Work was completed in four stages. In Stage 1, we conducted a scientific literature review on existing IMDDs, focused on users’ experiences with the IMDD devices (as opposed to users’ experiences with the medications contained in the IMDD). In Stage 2, we reviewed videos on YouTube.com, focusing on the experiences of current/former contraceptive IMDD users, which are more commonly used than non-contraceptive IMDDs. In Stage 3, individuals who indicated use of an IMDD (for contraception, since these IMDDs are most similar to that in development in SLAP-HIV) in the last 5 years were recruited via an online questionnaire, advertised on Facebook.
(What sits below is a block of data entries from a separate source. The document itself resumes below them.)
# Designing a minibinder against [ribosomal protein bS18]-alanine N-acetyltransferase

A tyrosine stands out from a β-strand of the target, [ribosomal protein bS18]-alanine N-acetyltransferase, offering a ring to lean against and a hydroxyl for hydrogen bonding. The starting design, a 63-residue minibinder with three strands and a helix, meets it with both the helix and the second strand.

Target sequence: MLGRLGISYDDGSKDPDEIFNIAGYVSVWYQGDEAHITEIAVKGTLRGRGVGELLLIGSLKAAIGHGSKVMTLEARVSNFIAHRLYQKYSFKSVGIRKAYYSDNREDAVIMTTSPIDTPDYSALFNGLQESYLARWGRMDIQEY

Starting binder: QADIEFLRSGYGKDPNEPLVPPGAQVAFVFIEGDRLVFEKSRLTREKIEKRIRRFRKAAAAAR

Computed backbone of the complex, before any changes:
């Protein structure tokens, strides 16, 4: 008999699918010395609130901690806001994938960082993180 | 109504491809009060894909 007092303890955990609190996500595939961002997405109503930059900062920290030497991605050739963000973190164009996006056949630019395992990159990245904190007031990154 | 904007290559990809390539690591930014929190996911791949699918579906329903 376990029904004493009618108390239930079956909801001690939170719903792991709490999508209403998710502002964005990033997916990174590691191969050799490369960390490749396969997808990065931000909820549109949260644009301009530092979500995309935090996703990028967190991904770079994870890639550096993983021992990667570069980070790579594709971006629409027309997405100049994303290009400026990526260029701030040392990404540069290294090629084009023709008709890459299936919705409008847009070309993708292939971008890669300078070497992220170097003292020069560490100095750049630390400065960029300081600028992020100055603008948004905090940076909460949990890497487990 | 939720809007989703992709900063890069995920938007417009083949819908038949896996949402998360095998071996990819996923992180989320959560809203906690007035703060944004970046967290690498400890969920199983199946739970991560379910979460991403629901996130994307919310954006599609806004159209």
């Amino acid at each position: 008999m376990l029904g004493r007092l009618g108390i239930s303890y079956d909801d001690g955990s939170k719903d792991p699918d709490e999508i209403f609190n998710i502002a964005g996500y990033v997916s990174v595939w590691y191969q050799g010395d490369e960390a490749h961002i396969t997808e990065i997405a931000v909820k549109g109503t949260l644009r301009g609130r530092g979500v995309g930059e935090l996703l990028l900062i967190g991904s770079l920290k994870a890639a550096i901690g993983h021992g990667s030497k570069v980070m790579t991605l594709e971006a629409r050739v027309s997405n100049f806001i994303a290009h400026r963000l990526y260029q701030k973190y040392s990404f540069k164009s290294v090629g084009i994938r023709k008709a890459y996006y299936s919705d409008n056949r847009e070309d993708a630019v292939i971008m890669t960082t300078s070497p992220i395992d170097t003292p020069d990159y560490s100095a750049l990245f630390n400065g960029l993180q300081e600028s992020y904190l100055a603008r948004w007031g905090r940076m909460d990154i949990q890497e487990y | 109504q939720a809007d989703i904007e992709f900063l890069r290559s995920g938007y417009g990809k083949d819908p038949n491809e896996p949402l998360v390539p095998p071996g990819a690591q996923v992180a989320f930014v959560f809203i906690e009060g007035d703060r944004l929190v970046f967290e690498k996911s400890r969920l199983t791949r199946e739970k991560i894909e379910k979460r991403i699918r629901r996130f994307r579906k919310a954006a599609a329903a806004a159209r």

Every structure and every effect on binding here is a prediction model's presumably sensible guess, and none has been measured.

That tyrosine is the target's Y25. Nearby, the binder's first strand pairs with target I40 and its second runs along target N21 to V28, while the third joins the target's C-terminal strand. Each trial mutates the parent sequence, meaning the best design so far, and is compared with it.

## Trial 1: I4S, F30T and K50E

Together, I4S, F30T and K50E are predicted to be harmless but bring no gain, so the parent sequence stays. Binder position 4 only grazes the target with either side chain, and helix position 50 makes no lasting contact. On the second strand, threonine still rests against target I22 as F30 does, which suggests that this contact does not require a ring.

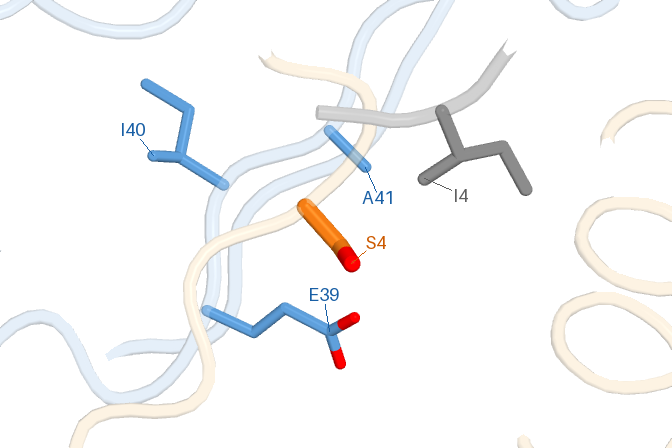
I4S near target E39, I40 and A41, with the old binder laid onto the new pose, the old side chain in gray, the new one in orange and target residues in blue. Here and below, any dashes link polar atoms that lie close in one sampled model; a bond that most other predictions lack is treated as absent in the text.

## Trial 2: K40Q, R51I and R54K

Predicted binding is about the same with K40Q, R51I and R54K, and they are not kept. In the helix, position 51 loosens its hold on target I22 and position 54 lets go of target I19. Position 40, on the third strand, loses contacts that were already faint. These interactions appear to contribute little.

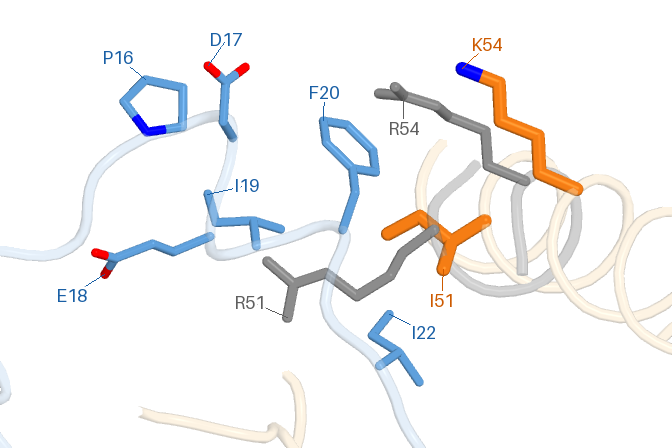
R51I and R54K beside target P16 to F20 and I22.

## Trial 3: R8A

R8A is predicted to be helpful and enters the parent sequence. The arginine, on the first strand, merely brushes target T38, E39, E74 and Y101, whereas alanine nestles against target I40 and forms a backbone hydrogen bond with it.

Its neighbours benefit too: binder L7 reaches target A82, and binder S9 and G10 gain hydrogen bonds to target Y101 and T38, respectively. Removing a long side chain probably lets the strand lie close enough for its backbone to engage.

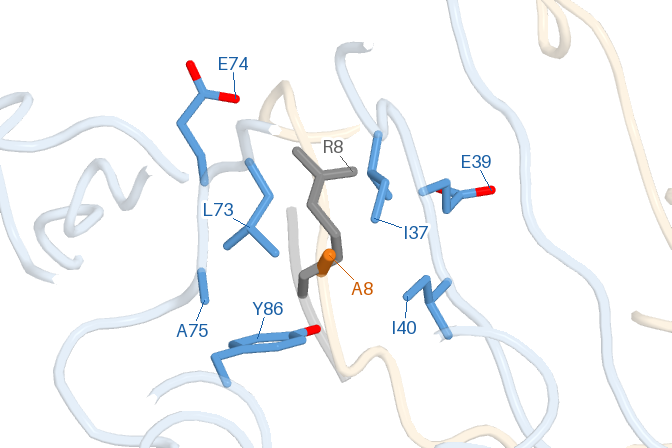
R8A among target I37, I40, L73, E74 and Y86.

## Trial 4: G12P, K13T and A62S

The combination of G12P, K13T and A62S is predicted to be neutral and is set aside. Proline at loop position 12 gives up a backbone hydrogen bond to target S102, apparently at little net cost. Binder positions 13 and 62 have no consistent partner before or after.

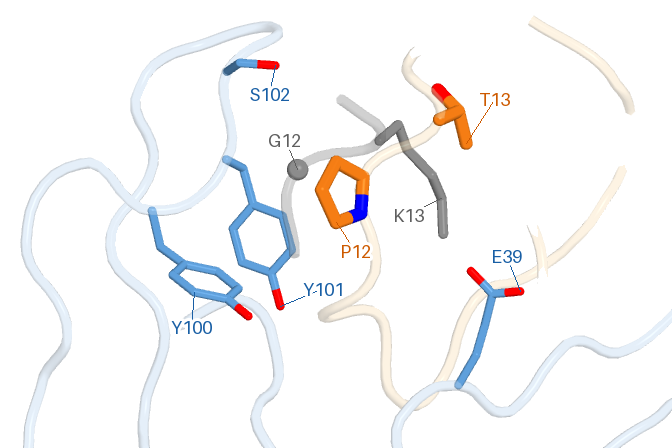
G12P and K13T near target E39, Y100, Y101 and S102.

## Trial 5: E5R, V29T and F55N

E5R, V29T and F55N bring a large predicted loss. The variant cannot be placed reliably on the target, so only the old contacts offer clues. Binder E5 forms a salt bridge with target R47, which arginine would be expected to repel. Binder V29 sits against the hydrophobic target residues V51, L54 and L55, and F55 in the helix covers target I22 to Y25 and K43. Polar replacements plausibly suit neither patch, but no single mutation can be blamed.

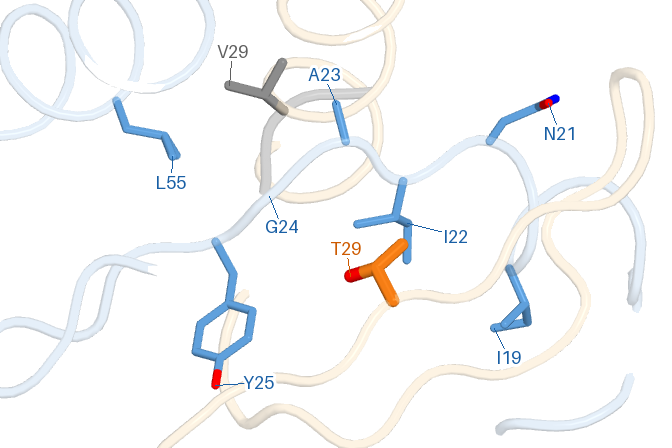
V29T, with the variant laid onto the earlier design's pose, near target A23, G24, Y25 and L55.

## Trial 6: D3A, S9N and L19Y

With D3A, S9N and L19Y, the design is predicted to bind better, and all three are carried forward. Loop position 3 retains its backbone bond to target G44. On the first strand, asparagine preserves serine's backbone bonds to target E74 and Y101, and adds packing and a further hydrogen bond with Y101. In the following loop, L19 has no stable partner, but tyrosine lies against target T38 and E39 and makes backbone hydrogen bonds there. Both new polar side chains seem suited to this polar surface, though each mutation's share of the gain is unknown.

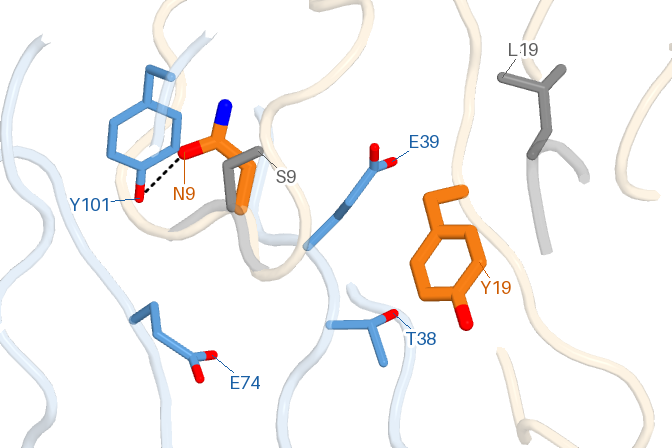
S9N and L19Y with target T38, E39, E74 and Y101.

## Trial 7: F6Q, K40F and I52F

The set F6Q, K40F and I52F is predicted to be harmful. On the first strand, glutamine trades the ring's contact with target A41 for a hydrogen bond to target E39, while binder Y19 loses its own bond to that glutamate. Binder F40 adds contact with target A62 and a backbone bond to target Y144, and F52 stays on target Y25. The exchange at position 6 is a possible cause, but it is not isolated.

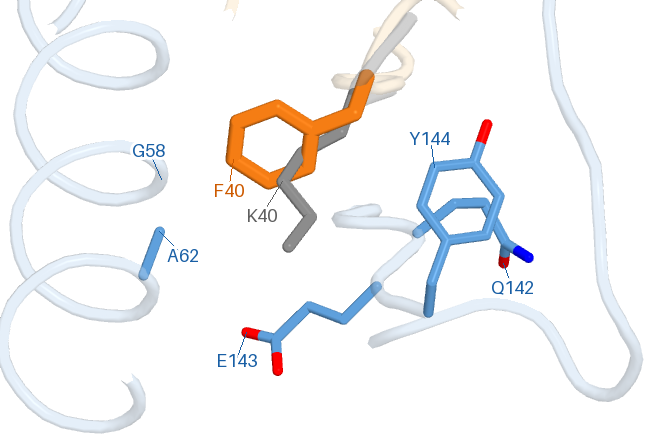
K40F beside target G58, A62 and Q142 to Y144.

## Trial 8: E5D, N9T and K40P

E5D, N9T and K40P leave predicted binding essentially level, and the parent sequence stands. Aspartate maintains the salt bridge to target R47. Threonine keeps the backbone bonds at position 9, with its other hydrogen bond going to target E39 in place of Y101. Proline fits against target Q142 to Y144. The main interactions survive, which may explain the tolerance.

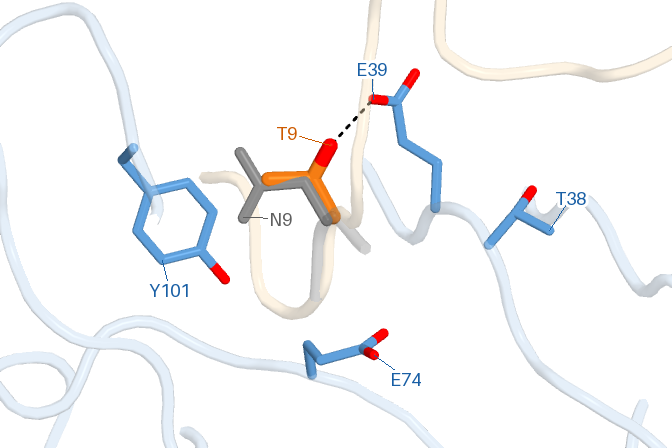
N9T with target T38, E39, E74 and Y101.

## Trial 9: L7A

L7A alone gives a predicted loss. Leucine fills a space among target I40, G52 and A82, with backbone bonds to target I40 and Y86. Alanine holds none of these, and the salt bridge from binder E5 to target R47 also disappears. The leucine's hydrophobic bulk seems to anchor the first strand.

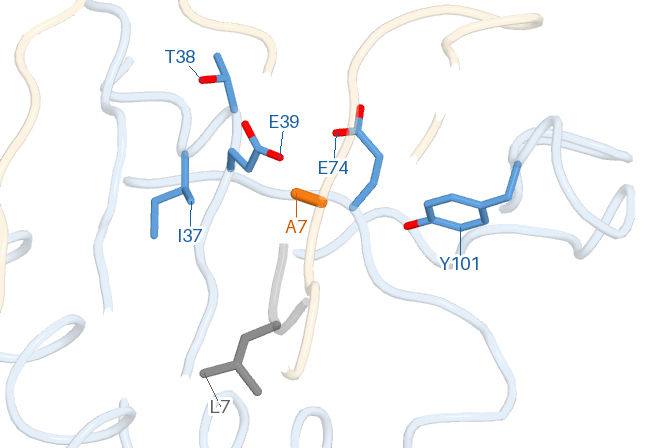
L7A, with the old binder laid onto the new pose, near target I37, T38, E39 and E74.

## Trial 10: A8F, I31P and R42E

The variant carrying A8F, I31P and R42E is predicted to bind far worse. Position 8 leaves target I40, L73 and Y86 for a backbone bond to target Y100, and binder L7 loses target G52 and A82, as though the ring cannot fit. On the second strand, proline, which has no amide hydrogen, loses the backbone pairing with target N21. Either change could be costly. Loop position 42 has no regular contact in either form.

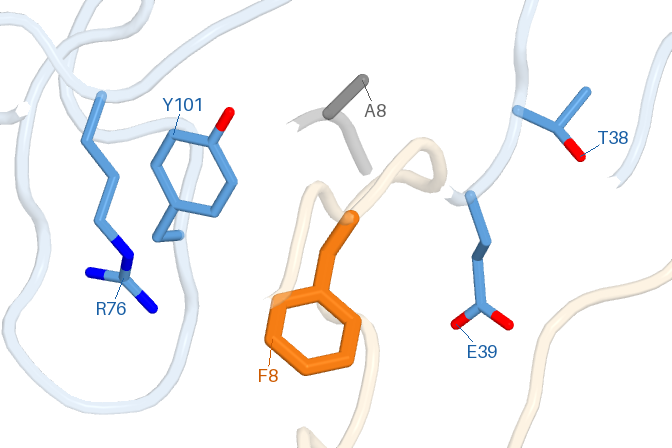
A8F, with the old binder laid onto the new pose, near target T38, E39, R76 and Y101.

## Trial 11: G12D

Eligible participants (n=12 individuals who liked IMDDs a lot; n=12 individuals who disliked IMDDs a lot) completed in-depth phone interviews (IDIs) about their experiences. In Stage 4, results from IDIs were used to develop an online survey for HIV-negative GBM to rate their likelihood of using a PrEP IMDD on a scale (1=very unlikely, 5=very likely) based on likely device characteristics and IMDD concerns identified in the IDIs.

Results:

In the scientific literature review (Stage 1), concerns about IMDDs that could apply to the PrEP IMDD in development included potential side-effects (e.g., headache), anticipated high cost of the device, misconceptions about IMDDs (e.g., specific contraindications), and difficulty accessing IMDDs. In the Stage 2 YouTube.com review, individuals who had used contraceptive IMDDs reported side-effects related to their device, though they were typically mild. In Stage 3, IMDD users reported that devices were comfortable, un-intrusive, and presented only minor discomforts (e.g., bruising) before/after insertion and removal. They mainly reported removing or disliking the device due to contraceptive-related side effects (e.g., prolonged menstruation). Participants in the Stage 4 quantitative survey (N=304) were mainly gay (86%), White (53%) or Latino (24%), cisgender men (97%); 31% were on oral PrEP. Not having to take a daily pill increased likeliness to use PrEP IMDDs (mean: 4.13). Requiring >1 device to achieve 1 year of protection (mean range: 1.79-2.94) mildly discouraged IMDD use. Participants did not mind moderate bruising, a small scar, tenderness and/or bleeding after insertion/removal, and an implant slightly larger than a matchstick (mean ratings: 3.18-3.69).

Conclusions:

PrEP IMDDs are promising among GBM. Implant features and insertion/removal-related concerns do not seem to discourage potential users. To ensure acceptability, PrEP IMDDs should require the fewest possible implants for the greatest protection duration.